What is required:
Which lines of the entries contain the string "complex"? Please find them and copy them.

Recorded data
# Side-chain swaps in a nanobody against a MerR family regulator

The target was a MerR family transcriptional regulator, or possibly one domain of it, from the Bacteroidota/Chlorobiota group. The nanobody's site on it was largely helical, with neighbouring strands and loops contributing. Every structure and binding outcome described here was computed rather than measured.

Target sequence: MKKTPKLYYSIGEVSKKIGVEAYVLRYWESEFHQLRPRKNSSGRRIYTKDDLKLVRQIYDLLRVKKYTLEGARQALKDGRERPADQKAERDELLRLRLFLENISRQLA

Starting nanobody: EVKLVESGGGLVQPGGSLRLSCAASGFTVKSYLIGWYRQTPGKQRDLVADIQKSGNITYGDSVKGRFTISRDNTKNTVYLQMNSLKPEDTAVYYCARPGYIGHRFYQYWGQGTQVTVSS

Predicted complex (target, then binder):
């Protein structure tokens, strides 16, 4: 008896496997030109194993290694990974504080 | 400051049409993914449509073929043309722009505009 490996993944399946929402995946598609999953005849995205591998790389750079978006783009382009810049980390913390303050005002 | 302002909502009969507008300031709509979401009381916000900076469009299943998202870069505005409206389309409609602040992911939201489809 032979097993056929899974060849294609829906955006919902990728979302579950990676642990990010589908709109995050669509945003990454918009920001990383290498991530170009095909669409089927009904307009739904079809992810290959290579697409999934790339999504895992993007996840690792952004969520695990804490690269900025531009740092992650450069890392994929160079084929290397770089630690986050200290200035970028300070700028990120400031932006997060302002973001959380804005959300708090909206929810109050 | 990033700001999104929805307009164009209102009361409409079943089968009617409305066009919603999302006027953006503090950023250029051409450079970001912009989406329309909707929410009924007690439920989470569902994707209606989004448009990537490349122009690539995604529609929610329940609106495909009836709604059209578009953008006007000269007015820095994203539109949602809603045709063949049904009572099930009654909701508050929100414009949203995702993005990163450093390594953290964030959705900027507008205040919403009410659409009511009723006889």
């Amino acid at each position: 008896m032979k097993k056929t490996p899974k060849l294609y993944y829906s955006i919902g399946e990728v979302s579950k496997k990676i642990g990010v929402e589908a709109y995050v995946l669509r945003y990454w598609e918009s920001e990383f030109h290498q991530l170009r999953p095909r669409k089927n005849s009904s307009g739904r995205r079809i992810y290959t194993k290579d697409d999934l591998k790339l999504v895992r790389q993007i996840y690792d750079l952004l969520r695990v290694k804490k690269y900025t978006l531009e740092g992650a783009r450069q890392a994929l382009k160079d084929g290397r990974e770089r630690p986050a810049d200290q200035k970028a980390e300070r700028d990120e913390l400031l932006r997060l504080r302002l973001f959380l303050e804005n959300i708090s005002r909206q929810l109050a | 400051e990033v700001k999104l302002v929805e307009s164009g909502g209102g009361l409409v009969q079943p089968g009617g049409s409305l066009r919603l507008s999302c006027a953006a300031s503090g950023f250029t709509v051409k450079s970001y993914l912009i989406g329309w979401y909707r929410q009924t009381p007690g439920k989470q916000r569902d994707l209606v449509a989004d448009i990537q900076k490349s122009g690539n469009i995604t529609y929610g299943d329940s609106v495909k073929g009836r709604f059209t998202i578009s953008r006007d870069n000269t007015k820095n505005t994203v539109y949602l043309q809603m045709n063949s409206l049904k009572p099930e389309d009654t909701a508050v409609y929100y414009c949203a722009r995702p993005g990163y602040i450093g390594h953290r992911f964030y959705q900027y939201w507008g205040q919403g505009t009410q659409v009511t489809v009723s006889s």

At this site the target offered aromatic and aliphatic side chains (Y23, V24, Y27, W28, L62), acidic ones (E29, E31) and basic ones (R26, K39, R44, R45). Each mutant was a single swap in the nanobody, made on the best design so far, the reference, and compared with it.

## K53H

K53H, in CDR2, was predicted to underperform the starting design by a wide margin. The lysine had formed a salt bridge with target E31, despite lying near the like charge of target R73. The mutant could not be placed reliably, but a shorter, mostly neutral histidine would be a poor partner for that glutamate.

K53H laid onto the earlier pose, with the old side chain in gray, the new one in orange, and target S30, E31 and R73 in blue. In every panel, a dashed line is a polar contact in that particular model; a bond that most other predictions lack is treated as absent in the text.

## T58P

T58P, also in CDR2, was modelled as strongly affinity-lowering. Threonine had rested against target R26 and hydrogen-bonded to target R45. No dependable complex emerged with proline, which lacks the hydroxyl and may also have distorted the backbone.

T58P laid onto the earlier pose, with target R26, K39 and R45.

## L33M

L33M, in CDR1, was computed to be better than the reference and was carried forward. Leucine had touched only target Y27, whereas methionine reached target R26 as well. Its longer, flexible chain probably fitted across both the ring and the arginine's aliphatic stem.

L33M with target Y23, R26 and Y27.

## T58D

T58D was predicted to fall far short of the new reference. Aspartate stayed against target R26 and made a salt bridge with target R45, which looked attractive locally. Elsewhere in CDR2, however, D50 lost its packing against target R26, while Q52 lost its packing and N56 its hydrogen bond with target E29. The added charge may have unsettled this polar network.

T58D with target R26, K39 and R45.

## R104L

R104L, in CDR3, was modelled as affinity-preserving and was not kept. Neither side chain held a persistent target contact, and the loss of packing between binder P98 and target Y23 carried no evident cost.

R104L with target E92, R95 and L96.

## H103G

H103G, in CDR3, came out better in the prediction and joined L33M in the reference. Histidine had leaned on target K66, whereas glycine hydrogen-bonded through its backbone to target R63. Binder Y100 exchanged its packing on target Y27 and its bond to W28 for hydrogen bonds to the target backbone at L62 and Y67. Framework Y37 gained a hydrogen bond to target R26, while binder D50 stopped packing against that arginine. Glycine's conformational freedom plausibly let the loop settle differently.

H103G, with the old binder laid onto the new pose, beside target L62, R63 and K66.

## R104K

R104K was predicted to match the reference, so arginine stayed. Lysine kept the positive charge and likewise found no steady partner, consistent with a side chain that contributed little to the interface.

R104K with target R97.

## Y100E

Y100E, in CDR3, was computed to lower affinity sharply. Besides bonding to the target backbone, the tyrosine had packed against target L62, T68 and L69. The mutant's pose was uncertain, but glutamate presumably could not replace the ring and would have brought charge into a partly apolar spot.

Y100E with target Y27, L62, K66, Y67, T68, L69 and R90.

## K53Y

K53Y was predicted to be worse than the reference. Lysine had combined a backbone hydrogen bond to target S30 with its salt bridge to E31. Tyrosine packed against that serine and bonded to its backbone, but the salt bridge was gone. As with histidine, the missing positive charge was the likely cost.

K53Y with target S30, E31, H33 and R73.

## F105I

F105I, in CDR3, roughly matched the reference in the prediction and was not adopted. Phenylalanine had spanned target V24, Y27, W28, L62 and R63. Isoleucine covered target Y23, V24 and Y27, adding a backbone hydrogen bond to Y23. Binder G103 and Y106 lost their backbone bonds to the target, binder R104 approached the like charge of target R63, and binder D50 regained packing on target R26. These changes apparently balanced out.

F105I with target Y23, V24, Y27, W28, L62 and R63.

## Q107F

Answer below:
Predicted complex (target, then binder):
T58P, also in CDR2, was modelled as strongly affinity-lowering. Threonine had rested against target R26 and hydrogen-bonded to target R45. No dependable complex emerged with proline, which lacks the hydroxyl and may also have distorted the backbone.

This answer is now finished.